This work addresses the long-standing absence of a truly quasi-linear time, output-sensitive algorithm for multiplying sparse polynomials with integer coefficients. By integrating modular black-box interpolation with sparse interpolation techniques, the authors present the first algorithm achieving rigorous quasi-linear bit complexity in this setting. Their approach refutes a prior claim of having resolved the problem and establishes output-sensitive quasi-linear bit complexity for integer-coefficient sparse polynomial multiplication. Moreover, over finite fields, the method further optimizes the bit complexity to be linear in the number of terms, the logarithm of the degree, and the logarithm of the field size.

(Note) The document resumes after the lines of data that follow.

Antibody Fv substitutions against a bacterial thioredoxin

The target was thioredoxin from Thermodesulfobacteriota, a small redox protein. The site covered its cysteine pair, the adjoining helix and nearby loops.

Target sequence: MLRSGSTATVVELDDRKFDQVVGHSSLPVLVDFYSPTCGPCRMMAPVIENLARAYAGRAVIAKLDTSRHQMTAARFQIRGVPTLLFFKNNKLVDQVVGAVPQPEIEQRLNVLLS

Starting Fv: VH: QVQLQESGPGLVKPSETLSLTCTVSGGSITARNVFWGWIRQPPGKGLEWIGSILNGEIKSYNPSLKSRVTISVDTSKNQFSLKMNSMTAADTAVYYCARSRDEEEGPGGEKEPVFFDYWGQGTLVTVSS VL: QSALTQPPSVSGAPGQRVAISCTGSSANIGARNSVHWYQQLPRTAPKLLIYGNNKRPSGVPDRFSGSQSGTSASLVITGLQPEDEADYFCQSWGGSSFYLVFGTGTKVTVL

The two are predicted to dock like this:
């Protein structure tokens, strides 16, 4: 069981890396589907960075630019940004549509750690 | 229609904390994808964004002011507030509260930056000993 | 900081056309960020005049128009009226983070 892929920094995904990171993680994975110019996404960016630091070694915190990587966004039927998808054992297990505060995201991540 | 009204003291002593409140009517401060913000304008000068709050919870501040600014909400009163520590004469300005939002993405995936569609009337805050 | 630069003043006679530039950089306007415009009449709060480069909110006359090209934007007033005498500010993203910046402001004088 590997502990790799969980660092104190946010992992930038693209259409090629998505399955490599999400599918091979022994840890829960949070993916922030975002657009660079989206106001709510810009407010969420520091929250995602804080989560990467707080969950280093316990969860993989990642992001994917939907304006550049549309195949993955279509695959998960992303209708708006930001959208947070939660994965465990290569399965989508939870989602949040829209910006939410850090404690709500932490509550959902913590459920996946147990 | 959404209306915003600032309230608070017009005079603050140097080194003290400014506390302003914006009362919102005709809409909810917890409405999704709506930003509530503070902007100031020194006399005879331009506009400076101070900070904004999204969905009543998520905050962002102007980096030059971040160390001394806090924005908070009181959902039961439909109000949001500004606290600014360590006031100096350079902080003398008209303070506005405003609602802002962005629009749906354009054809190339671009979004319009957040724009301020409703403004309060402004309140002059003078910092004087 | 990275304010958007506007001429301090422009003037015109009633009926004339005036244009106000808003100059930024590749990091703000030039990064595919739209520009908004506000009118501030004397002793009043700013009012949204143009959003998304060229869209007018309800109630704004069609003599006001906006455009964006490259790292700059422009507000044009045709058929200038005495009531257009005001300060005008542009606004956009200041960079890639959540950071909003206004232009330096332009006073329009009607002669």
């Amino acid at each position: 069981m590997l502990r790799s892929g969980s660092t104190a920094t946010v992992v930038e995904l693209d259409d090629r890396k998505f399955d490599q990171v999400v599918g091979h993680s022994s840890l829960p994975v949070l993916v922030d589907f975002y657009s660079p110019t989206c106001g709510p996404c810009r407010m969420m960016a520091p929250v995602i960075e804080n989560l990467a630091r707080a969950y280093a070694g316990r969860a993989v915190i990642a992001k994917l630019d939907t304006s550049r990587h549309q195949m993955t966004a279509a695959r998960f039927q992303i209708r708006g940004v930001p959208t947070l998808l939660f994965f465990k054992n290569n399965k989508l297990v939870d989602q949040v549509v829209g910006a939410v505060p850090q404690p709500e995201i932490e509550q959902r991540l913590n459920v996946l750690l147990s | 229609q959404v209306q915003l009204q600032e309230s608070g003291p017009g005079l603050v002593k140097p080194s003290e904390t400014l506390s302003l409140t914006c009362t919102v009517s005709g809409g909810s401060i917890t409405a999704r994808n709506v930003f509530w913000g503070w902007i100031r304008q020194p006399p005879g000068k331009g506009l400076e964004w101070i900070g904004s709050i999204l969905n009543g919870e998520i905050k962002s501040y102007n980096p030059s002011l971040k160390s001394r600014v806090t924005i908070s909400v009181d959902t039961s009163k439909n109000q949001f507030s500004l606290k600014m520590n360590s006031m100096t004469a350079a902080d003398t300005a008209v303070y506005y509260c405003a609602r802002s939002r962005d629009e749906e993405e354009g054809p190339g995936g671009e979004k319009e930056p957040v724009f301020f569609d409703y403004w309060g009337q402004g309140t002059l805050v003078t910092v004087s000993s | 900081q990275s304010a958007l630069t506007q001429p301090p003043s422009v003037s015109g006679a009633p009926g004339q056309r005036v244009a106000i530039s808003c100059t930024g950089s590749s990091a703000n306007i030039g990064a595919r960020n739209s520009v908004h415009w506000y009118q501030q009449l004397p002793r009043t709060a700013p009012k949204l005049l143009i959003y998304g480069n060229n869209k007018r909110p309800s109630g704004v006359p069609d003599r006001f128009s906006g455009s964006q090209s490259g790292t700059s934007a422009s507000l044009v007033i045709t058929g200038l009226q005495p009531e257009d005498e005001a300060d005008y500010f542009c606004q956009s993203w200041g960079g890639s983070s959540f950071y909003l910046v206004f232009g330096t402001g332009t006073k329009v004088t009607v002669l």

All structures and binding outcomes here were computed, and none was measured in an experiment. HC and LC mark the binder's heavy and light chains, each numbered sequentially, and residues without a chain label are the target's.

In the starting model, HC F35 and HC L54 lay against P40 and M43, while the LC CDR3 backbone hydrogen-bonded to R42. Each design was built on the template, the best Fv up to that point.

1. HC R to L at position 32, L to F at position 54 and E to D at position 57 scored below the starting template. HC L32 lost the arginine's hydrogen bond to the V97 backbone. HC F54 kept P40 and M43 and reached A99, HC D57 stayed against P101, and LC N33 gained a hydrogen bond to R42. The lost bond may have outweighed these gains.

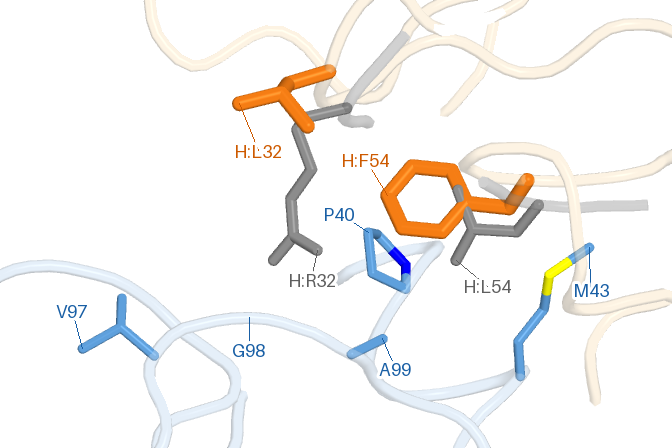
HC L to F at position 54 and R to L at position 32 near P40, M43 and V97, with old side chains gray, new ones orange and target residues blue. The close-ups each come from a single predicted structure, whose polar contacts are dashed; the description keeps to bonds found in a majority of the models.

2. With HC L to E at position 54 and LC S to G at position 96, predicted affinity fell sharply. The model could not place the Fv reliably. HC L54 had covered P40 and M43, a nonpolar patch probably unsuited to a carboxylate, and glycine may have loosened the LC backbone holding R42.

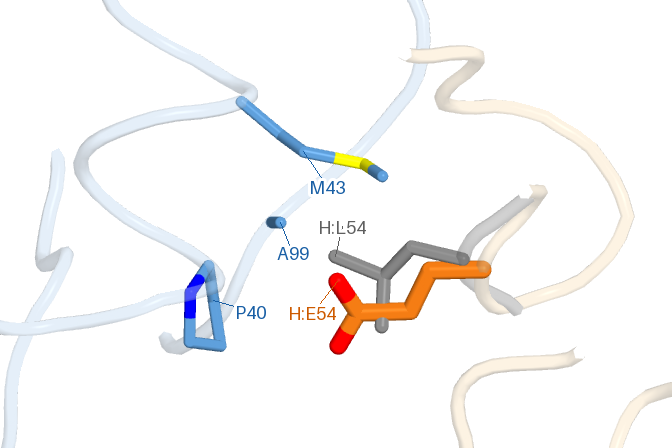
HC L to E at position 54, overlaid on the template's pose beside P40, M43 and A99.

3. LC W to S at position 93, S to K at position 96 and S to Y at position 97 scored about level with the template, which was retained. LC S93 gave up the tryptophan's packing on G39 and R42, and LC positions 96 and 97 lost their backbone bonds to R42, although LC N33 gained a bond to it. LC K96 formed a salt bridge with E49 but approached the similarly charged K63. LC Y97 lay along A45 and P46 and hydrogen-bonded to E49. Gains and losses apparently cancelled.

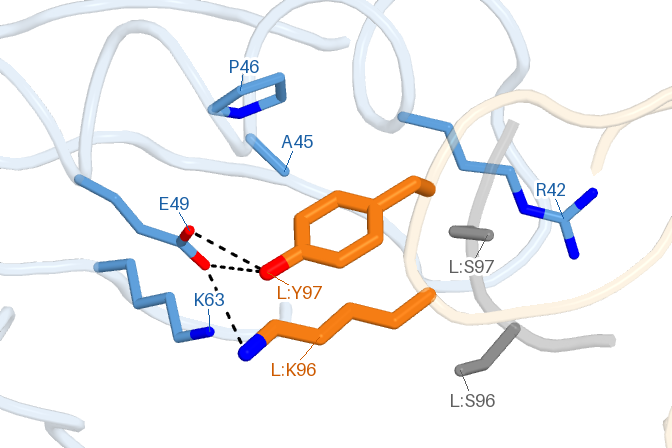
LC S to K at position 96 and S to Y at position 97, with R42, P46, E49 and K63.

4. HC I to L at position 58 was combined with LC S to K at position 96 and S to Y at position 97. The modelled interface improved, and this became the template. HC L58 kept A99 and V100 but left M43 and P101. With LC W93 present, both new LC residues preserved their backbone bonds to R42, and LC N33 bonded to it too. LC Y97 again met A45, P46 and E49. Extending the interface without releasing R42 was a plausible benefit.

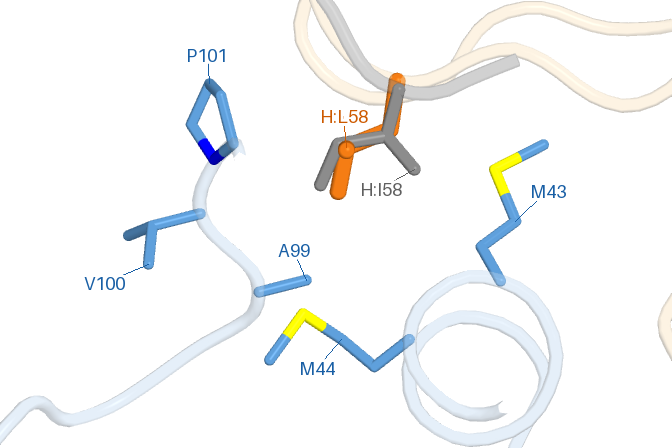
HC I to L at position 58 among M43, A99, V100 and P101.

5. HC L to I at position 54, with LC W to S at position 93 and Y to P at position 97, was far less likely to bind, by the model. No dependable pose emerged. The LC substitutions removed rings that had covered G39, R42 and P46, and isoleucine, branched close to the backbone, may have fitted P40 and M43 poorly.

Sparse polynomial multiplication is a fundamental problem in computer algebra and the theory of computation, and the development of a quasi-linear time output-sensitive multiplication algorithm has been posed as an open challenge. In this paper, a counterexample is provided to a previously claimed solution to this open problem for integer coefficients. By employing the existing quasi-linear modular-black-box interpolation algorithm, we are able to provide an algorithm with quasi-linear bit complexity for the integer coefficients setting. Furthermore, in the case of coefficients over a finite field, we obtain an algorithm whose bit complexity is linear in the number of terms, the logarithm of the degree, and the logarithm of the size of the finite field.